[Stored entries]
-=-=-=-=-

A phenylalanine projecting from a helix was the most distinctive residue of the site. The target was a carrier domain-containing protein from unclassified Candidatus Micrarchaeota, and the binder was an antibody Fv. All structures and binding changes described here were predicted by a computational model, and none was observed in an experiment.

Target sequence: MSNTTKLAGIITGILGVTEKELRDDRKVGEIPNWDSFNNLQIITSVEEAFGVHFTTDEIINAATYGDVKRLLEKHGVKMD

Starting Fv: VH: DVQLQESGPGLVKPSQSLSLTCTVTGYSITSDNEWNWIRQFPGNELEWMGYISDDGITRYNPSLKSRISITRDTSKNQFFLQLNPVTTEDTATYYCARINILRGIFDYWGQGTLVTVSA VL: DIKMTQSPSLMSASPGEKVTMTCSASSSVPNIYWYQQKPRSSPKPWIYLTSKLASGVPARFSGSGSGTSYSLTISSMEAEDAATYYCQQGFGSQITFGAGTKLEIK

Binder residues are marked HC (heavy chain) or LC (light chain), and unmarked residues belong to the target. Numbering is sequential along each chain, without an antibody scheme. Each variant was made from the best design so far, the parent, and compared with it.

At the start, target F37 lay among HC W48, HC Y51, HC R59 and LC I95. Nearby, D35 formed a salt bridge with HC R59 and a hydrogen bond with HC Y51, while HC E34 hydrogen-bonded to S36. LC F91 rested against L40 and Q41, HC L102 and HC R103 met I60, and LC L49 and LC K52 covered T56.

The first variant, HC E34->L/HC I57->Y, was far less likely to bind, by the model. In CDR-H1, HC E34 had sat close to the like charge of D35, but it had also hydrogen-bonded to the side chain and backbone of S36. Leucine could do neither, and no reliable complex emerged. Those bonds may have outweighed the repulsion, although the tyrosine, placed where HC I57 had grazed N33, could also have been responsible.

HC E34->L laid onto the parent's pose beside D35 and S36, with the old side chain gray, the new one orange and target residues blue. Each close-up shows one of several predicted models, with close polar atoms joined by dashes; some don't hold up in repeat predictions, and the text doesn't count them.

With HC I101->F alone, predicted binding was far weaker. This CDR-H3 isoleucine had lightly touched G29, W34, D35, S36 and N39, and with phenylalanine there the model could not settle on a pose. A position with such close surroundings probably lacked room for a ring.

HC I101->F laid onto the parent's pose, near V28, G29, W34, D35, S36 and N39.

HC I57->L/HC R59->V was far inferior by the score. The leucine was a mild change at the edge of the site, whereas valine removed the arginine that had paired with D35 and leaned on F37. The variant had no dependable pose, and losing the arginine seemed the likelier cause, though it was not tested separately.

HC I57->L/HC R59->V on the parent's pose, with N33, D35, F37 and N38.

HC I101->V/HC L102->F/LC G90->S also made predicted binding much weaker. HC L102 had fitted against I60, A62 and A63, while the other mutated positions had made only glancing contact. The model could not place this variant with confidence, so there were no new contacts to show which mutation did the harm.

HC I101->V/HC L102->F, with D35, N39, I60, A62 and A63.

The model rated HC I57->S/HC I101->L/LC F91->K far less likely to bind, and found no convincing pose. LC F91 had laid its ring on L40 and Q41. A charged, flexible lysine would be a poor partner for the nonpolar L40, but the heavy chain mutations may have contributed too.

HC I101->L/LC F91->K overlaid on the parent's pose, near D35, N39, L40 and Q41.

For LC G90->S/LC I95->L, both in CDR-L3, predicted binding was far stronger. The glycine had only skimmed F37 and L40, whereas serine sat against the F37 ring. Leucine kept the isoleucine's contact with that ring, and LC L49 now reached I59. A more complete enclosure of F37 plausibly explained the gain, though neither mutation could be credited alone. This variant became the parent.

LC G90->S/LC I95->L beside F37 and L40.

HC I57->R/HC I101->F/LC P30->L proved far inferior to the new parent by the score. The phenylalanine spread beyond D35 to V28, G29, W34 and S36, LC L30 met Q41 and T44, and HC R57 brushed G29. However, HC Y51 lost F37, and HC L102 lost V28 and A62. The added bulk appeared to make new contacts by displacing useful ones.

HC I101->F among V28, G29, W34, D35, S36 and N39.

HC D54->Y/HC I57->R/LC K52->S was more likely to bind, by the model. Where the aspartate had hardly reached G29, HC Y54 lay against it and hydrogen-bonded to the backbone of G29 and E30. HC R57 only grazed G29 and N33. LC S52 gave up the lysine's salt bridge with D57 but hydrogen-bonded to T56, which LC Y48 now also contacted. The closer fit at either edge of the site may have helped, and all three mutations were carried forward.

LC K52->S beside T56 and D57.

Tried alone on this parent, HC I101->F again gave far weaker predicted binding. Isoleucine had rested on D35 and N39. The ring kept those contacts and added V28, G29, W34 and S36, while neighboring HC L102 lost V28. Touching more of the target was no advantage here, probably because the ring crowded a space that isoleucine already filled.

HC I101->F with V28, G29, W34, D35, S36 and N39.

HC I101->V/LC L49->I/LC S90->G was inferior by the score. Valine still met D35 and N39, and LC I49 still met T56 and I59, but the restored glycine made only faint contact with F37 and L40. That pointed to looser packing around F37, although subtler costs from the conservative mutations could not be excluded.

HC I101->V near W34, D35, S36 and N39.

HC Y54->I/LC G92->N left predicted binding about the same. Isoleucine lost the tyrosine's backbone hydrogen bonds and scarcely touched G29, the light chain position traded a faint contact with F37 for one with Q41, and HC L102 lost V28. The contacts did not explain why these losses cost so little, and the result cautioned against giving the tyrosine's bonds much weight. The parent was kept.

-=-=-=-=-

▶ [The task] Copy each line of the preceding data that contains the string "onto".

▶ [Expected answer]
HC E34->L laid onto the parent's pose beside D35 and S36, with the old side chain gray, the new one orange and target residues blue. Each close-up shows one of several predicted models, with close polar atoms joined by dashes; some don't hold up in repeat predictions, and the text doesn't count them.
HC I101->F laid onto the parent's pose, near V28, G29, W34, D35, S36 and N39.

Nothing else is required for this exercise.